The forecasts, which continue to be tested and modified, cover most of the Atlantic and Pacific oceans, where NCAR has real-time access to geostationary satellite data. The forecasts are updated every three hours. 

Pilots of transoceanic flights currently get preflight briefings and, in certain cases involving especially intense storms, in-flight weather updates every four hours. They also have onboard radar, but that information is of limited value for strategic flight planning while en route.

"Turbulence is the leading cause of injuries in commercial aviation," said John Haynes, Applied Sciences Program manager at NASA Headquarters in Washington. "This prototype system is of crucial importance to pilots and is another demonstration of the practical benefit of NASA's Earth observations." 

Pinpointing turbulence associated with storms over the oceans is far more challenging than it is over land because geostationary satellites, unlike ground-based radar, cannot see within the clouds. Thunderstorms may develop quickly and move rapidly, rendering the briefings and weather updates obsolete. Onboard radars lack the power to see long distances or through dense clouds. 

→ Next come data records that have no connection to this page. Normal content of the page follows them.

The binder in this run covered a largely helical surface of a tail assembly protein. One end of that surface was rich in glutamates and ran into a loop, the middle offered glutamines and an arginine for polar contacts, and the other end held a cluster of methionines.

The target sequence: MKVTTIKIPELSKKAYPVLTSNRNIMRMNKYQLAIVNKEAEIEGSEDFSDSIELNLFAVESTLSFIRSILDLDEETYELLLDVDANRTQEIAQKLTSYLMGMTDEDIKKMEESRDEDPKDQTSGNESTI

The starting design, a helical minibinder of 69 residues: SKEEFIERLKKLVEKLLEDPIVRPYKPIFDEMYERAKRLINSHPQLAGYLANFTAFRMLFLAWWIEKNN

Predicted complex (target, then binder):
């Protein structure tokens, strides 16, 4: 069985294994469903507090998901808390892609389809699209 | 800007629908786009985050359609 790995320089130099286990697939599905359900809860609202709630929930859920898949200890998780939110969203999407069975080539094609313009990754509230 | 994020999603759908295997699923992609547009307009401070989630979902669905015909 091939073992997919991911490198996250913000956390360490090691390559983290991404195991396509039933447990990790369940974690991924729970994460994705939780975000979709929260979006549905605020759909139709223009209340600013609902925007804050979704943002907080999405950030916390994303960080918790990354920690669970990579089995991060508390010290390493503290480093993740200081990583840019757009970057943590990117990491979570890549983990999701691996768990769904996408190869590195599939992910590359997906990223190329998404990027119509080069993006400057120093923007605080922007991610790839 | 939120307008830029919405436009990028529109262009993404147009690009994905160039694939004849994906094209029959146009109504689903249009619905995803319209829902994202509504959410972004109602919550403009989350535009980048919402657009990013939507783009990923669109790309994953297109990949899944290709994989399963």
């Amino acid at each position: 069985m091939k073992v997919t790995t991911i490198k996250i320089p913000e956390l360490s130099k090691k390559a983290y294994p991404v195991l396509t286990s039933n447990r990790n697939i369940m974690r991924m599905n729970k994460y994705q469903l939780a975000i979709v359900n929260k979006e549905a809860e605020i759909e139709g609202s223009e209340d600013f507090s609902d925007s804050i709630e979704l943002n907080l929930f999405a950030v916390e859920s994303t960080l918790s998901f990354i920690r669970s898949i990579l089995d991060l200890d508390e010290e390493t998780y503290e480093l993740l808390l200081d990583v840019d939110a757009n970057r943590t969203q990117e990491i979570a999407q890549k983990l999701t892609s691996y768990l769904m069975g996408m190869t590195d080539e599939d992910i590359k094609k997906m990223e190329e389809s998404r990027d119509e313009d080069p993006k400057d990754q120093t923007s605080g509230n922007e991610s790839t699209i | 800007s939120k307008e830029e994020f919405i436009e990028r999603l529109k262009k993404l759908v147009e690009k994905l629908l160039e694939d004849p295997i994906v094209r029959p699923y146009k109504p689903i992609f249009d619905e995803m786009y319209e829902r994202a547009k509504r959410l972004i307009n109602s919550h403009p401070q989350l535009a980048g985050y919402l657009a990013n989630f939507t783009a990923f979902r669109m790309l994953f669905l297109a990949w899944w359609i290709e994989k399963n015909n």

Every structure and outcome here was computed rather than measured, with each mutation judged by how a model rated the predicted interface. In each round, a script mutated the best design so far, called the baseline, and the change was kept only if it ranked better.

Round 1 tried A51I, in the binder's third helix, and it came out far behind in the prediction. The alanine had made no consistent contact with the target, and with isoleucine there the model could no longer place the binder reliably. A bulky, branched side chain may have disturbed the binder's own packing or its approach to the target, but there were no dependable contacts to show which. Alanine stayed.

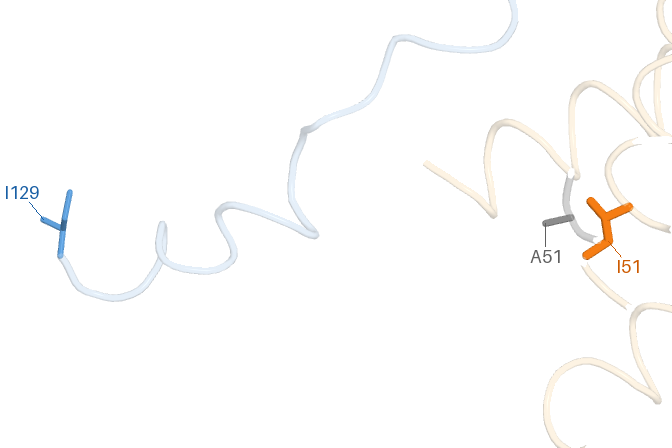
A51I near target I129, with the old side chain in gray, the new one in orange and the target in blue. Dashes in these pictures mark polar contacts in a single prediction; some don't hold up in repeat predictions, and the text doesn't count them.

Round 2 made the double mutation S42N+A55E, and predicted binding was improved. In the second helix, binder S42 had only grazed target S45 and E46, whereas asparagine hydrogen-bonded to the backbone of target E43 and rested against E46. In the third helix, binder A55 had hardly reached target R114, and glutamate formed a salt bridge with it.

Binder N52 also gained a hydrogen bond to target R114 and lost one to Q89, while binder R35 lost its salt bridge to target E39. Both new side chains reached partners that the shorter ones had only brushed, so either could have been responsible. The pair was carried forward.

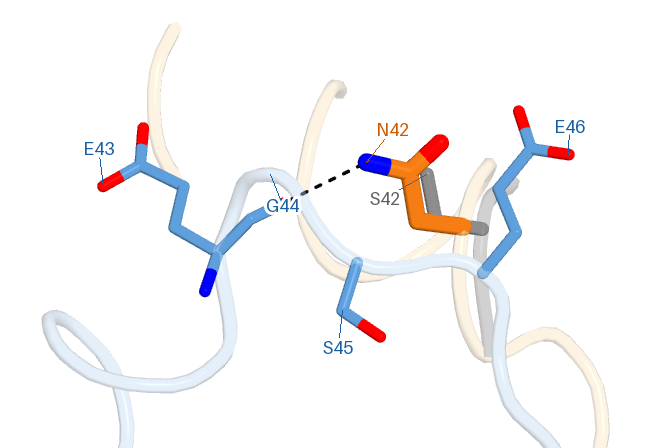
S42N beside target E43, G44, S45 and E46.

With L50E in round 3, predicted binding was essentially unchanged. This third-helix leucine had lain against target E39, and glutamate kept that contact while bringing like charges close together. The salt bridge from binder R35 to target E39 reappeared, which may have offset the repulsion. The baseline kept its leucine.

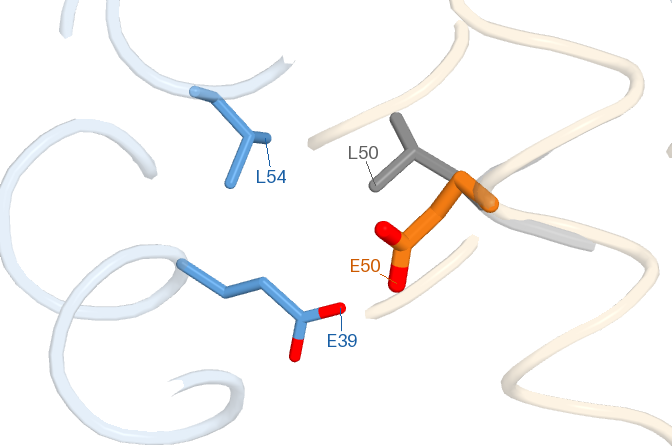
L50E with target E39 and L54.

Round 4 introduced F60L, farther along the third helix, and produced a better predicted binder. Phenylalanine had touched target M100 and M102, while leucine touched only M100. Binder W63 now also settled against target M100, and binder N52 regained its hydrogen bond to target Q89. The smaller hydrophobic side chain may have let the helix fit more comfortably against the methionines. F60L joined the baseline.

As a result, pilots often must choose between detouring hundreds of miles around potentially stormy areas or flying directly through a region that may or may not contain intense weather. Storms may be associated with hazardous windshear and icing conditions in addition to lightning, hail and potentially severe turbulence. 

To create the forecasts, Kessinger and her colleagues first turned to geostationary satellite measurements to identify regions of the atmosphere that met two conditions: particularly high cloud tops and water vapor at high altitudes. These two conditions are a sign of powerful storms and strong updrafts that can buffet an aircraft. The scientists next used fuzzy logic and data fusion techniques to home in on storms of particular concern, and applied object tracking techniques and simulations of wind fields to predict storm locations at hourly intervals out to eight hours. 

Researchers verified the forecasts using a variety of data from NASA Earth observations, including the Tropical Rainfall Measuring Mission (TRMM) satellite. 

"These advanced techniques enable us to inform pilots about the potential for violent downdrafts and turbulence, even over the middle of the ocean where we don't have land-based radar or other tools to observe storms in detail," Kessinger said.